Through him, Blake and I embarked on a journey of learning how jazz improv (bebop) has been codified by Jerry Coker in 'Elements of the Jazz Language', and discovering Jaron Lanier's thoughts on convolution networks in 'Dawn of the New Everything.'
All three of us were introduced to Claude Shannon's 'Mathematical Theory of Communication' in our Systems class which elevated our understanding of this idea and we were in business. Literally.
This project has two parts —
PART 1
PART 2
We prototyped an initial proof of concept
+
We crafted a business plan for this idea
(For when we have that marketable API!)
Tools: An analog saxophone, sensors and circuit boards, Max/MSP, Wekinator, MIDI instruments, Unity
Winner: 3rd place + the People's Choice Award at the CCA Sparks Business Pitch Competition (100+ people attended, virtually)
Part 1 Prototyping a proof of concept —
Our prototyping journey involved physically digitizing a saxophone, routing it through Max/MSP and Wekinator, and finally using Thomas Fredrick's UnityOSC library to control three specific outputs in Unity — the skybox (colors), the rotating cube (colors), the particle system (speed + rate of emission)
An early demo using a MIDI keyboard to change the output in Unity
The final demo of the saxophone controlling the output in Unity
We know we have our work cut out and we'll need more technical help on this journey. But that didn't stop us from thinking big and long term.
We designed a business! We're only scratching the surface of what could be possible as we develop more ways to communicate through, and with, machines.
Part 2 The business opportunity —
Although jazz improv has been codified into building blocks we understood that TMBR would get better over time when more musicians have access to it allowing it to capture different styles of improv and creative expression through music — like writing with words.
What’s the best way to get it out and make it fun?
Game developers emerged as the best answer.
The gaming industry is bigger than the music and film industry combined and has consistently been at the forefront of pushing technological boundaries. The tech industry is already actively working to make video game streaming as intuitive and natural as possible. It made sense for us to find a niche in this market and make game developers our initial target audience.

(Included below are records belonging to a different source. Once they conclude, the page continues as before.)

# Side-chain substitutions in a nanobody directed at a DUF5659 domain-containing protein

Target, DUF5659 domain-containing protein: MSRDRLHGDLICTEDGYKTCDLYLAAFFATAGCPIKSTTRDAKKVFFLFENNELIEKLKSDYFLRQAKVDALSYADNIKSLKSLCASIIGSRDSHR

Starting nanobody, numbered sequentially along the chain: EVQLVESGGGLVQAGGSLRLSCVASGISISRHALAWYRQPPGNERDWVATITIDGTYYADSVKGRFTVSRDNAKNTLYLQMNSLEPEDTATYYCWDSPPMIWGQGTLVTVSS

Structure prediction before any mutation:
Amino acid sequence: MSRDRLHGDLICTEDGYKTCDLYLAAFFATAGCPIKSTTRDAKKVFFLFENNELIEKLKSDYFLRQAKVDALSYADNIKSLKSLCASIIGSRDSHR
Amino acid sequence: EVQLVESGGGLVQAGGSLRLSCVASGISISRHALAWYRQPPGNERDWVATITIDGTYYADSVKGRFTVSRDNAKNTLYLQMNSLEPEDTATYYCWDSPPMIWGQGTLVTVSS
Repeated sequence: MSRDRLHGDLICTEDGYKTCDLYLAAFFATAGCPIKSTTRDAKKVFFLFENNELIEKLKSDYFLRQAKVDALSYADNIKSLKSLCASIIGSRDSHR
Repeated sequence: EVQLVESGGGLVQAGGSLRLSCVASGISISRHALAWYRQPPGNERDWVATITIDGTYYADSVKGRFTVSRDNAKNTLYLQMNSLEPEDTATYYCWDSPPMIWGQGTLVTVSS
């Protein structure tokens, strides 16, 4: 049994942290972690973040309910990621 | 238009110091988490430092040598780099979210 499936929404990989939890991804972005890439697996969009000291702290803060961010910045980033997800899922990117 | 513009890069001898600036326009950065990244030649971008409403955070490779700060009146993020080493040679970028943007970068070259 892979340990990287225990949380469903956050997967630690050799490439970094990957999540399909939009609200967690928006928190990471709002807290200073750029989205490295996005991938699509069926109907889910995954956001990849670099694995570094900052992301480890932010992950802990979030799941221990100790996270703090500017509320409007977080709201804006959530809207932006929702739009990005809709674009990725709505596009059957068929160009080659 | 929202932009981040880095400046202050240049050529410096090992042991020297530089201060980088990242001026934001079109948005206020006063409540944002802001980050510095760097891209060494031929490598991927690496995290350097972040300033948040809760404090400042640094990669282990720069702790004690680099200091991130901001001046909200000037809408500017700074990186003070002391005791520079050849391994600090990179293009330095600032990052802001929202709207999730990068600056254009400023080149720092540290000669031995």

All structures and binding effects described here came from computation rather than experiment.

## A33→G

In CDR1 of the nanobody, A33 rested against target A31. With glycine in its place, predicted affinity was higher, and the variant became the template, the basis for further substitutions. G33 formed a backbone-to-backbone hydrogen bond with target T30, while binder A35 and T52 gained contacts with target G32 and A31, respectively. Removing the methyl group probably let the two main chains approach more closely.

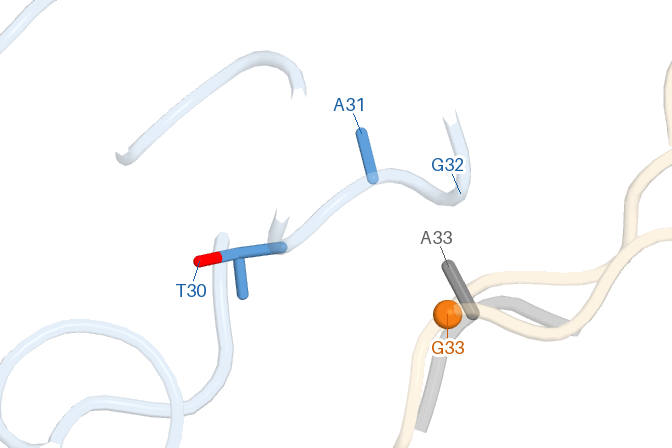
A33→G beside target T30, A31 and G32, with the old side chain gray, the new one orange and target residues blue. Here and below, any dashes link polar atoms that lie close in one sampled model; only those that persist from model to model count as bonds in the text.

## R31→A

If you're curious, here's our business plan!
👈 And if you're really curious, here's a recording of the pitch we built for the CCA Sparks Business Pitch Competition encapsulating our platform strategy. The first 8.5 minutes are the pitch followed by Q+A with the judges.
🏆 We pitched, virtually, to a panel of industry experts and an audience of 100+ winning 3rd place and the Peoples' Choice Award.